Amikacin Liposomal Inhalation Suspension for Non-Tuberculous Lung Infection: A Greek Observational Study.

Intravenous amikacin, recommended for severe or recurrent (MAC) infections and as initial treatment for lung disease, is often limited by serious adverse effects such as renal and auditory toxicities. Inhaled Amikacin Liposome Inhalation Suspension (ALIS) enhances pulmonary drug deposition while minimizing systemic adverse effects, and it has recently been introduced as an add-on therapy for refractory MAC infections or when other standard treatments are inadequate. This study aims to retrospectively describe the outcomes of Greek patients with difficult-to-treat non-tuberculous mycobacterial (NTM) lung disease following the addition of ALIS to guideline-based therapy. Seventeen consecutive patients (median age: 66 years) treated with ALIS as an add-on therapy to a standard regimen at "Sotiria" General Hospital of Chest Diseases (Athens, Greece) from 2020 to 2023 were enrolled in this study. These patients had recurrent or refractory NTM lung disease and/or limited treatment options due to prior treatment-related adverse effects. Clinical, radiological, and microbiological data on treatment response and overall outcomes after ALIS initiation were recorded for each patient. By the end of 2023, 14 out of 17 patients had either successfully completed or were continuing their ALIS therapy. At 6 months, 85.7% (12/14) showed clinical, microbiological, and radiological improvement. However, 25% (3/12) of treated patients, primarily those with monomicrobial or combined lung disease, experienced disease relapse after therapy completion.
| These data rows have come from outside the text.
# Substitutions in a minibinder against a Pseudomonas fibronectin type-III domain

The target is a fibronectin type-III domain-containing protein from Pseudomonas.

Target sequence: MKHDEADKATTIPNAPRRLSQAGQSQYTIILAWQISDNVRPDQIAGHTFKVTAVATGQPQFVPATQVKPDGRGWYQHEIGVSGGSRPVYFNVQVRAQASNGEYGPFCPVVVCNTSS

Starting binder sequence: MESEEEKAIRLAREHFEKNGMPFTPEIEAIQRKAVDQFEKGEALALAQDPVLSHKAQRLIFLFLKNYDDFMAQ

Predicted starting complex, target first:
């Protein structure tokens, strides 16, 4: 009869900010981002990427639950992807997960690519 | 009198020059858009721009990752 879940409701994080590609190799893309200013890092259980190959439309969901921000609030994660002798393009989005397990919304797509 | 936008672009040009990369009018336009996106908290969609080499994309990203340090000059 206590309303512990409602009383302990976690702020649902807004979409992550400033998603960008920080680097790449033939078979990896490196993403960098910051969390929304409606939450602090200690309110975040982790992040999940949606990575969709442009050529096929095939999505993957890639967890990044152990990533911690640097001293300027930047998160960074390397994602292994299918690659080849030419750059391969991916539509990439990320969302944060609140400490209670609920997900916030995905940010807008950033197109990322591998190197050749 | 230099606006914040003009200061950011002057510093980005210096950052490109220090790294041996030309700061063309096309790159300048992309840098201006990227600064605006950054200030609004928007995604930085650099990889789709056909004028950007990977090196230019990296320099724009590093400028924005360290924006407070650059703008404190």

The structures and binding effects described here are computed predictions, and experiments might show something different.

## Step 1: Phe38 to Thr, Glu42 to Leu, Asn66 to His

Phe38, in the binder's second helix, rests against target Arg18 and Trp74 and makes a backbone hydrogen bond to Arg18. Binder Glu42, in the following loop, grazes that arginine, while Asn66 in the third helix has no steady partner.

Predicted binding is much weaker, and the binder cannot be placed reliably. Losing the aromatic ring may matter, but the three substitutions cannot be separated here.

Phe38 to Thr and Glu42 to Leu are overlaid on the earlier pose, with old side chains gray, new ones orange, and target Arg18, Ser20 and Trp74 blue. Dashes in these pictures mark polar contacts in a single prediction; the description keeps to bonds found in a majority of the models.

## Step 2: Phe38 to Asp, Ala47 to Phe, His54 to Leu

The most frequent adverse effects related to ALIS were mild and localized to the respiratory tract, with only one patient discontinuing therapy due to hypersensitivity pneumonitis. Adding ALIS to standard regimens was effective and safe in a small group of Greek patients with refractory or recurrent NTM lung disease, particularly those who had discontinued intravenous aminoglycosides due to significant adverse effects, with notable responses observed in MAC lung disease. Further research is needed to validate these findings in clinical practice and to investigate ALIS's role in NTM lung disease caused by other species.